I stared at his back as he bent over his suitcase, arranging his shirts and balled-up socks. "Valentine Chalons?" I said.

"That's the way I'd read it." He straightened up, his long-sleeve white shirt still fresh and clean, even after a long drive from New Orleans through heavy traffic.

"And Raphael Chalons raised him? And that's what all this bullshit has been about – the Chalons family doesn't want anyone to know Val's mother was a prostitute?"

"You don't buy it?" Jimmie said.

"No."

"Why not?" he asked.

"The old man doesn't care what anybody thinks of him."

"Maybe Val does."

"It's something else."

"Why not ask Ida?" he said.

"I don't plan on seeing Ida."

"You might see her whether you want to or not.

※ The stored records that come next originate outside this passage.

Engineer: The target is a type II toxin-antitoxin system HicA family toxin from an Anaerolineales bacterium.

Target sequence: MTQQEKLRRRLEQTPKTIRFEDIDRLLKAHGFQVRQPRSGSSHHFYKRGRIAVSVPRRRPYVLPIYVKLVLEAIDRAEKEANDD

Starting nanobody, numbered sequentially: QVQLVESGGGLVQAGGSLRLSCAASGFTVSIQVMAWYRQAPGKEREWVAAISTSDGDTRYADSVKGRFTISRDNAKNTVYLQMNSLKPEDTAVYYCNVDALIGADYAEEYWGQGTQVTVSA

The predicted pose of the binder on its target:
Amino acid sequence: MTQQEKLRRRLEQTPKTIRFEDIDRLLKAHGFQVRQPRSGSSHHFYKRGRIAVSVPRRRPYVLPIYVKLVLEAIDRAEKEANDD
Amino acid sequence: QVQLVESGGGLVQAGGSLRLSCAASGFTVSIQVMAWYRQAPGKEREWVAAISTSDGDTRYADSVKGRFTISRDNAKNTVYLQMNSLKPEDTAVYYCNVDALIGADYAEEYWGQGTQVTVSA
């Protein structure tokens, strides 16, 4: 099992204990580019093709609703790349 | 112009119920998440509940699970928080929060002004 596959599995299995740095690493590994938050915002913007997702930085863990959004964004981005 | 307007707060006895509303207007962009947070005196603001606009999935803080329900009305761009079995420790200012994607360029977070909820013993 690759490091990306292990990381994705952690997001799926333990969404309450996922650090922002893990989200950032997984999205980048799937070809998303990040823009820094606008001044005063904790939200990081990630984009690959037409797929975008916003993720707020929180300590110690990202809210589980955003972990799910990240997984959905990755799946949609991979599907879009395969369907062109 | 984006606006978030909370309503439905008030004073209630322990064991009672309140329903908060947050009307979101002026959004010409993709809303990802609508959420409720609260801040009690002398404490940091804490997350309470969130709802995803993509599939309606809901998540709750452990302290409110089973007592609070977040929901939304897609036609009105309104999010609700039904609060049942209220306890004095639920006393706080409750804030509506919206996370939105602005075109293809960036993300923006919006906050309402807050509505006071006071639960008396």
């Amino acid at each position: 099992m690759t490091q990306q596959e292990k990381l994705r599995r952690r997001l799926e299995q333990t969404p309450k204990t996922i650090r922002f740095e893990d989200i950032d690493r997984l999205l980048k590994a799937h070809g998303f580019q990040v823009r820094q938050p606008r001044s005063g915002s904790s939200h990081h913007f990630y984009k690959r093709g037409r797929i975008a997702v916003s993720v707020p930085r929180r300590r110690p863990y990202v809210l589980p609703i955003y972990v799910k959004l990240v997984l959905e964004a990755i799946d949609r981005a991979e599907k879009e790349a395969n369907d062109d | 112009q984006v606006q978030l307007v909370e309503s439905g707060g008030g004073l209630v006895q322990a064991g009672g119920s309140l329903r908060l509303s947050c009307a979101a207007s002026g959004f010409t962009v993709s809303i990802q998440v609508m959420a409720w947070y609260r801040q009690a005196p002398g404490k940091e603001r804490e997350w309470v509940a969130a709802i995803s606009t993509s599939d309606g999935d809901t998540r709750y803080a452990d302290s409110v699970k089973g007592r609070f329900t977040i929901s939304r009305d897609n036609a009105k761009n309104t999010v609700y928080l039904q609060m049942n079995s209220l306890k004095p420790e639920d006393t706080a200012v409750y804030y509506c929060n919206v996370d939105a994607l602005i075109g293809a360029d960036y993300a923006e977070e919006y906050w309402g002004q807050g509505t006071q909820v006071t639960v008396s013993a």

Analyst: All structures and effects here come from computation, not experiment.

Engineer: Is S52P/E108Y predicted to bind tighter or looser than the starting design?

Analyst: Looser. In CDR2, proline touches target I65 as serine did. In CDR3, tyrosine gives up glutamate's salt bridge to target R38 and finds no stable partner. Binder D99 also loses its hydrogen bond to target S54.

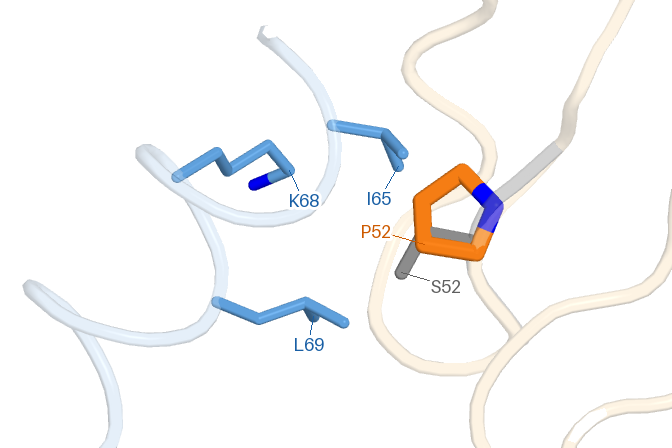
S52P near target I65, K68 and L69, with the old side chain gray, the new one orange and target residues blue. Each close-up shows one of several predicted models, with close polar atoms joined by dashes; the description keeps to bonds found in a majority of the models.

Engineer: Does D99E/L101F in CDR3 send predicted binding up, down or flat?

She's in New Orleans. I put her up at a friend's house on the lake."

"Don't you ever tire of grief?" I said.

"She wants to see her son. Whores have souls, too," he replied.

"What was the cost of a postage stamp in 1958?" I said.

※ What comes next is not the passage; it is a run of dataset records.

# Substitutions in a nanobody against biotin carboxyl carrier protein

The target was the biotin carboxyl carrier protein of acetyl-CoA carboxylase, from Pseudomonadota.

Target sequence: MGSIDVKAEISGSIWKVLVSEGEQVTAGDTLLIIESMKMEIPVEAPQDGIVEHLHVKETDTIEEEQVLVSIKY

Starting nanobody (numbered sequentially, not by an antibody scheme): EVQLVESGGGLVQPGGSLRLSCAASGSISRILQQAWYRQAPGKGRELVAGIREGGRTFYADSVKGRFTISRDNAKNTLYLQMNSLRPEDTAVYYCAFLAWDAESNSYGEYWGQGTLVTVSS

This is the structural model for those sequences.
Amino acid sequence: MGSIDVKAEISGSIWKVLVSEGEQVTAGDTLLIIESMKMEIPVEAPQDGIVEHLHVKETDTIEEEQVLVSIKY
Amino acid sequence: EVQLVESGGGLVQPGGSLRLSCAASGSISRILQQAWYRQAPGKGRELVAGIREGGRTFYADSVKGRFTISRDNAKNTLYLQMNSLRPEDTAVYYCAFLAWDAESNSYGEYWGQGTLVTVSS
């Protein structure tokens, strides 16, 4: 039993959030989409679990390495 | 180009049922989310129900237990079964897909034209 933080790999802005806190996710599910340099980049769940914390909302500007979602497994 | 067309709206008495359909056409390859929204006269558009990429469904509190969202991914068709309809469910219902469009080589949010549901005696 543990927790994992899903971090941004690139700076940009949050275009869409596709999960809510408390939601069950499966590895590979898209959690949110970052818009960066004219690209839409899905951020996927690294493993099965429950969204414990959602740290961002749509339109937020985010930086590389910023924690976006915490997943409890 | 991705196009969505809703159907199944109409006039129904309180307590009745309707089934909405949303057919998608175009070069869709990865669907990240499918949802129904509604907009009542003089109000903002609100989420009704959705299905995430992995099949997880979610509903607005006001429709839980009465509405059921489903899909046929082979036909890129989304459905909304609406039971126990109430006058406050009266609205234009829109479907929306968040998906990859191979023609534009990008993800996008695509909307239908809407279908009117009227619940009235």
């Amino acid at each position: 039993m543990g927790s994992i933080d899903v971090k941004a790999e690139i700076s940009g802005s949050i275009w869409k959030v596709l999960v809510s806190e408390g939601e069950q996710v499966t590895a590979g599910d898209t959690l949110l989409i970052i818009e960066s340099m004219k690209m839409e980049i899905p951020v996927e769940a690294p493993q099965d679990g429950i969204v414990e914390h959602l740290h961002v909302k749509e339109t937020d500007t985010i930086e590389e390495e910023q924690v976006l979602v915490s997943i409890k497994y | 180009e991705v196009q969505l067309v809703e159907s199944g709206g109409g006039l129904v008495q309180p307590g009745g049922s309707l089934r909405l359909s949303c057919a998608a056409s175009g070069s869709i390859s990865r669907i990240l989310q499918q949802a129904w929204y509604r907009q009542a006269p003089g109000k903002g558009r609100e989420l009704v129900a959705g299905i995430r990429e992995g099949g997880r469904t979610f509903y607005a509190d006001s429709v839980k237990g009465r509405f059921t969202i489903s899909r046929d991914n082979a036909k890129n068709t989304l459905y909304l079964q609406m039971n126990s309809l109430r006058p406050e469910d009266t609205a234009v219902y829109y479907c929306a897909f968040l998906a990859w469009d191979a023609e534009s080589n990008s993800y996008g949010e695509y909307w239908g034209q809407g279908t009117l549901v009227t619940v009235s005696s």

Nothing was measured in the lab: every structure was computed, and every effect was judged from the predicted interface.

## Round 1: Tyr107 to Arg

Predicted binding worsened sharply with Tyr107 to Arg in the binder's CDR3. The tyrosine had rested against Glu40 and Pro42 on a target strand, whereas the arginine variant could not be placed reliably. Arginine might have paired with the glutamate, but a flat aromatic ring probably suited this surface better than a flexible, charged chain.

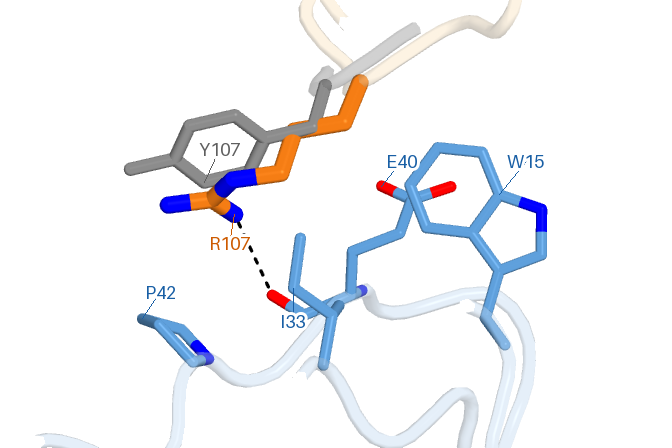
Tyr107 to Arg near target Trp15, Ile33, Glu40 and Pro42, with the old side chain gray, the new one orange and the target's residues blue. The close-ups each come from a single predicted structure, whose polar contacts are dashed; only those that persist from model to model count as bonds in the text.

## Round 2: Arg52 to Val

He straightened up from packing his suitcase and looked at me, a ray of sunlight falling across his prosthetic eye, which remained fixed and staring in the socket, like the eye of a stranger. "Thanks for the use of the room," he said.

That night the temperature dropped suddenly and chains of dry lightning pulsed inside the clouds, flooding our yard with a white brilliance that turned the tree trunks the pale color of old bone. On the edges of sleep I kept waiting to hear the small pet door in the back entrance swing on its hinges, signaling that Snuggs and Tripod had sought shelter from the impending storm. I got up and pushed open the back door and immediately felt the weight of a tree branch that had fallen on the steps. I cleared it away and went out into the yard in my skivvies, the canopy flickering whitely above my head. Both Snuggs and Tripod were inside the hutch, which I left open at night so Tripod could come and go as he wished.

"Let's go, fellows," I said, and hefted up one in each arm. They both lay back against the crook of my arms, content, enjoying the ride, their feet in the air, heavy and compact as cannon balls.

Then at the corner of my vision I saw a shadow move behind a row of camellia bushes in my side yard. I started to turn my head but instead looked straight ahead and went inside the house. I removed my.45 from the dresser drawer and, still in my skivvies, went out the front door and circled around the side of the house.

Lightning rolled silently through the clouds overhead, flaring suddenly in a yellow ball, as though igniting a trapped pocket of white gas inside each individual cloud. "Come out," I called to the darkness.

The wind gusted off the bayou and all the shadows in the yard thrashed against one another except one. A figure stood at the rear of my property, his silhouette framed against the bands of light on the bayou's surface.

"I can drop you from here," I said.

The figure hesitated, measuring his chances, a sheaf of compacted leaves cracking under his weight. Then a tremendous explosion of thunder shook the trees, the electricity died in the clouds, and the figure's silhouette disappeared inside the shadows.

A voyeur? A disoriented reveler from one of the bars downtown? An imaginary visitor from a sea of elephant grass in a forgotten war? It was possible. I searched along the bank of the bayou and saw no footprints, although someone had recently broken down a banana tree on the edge of my neighbor's property.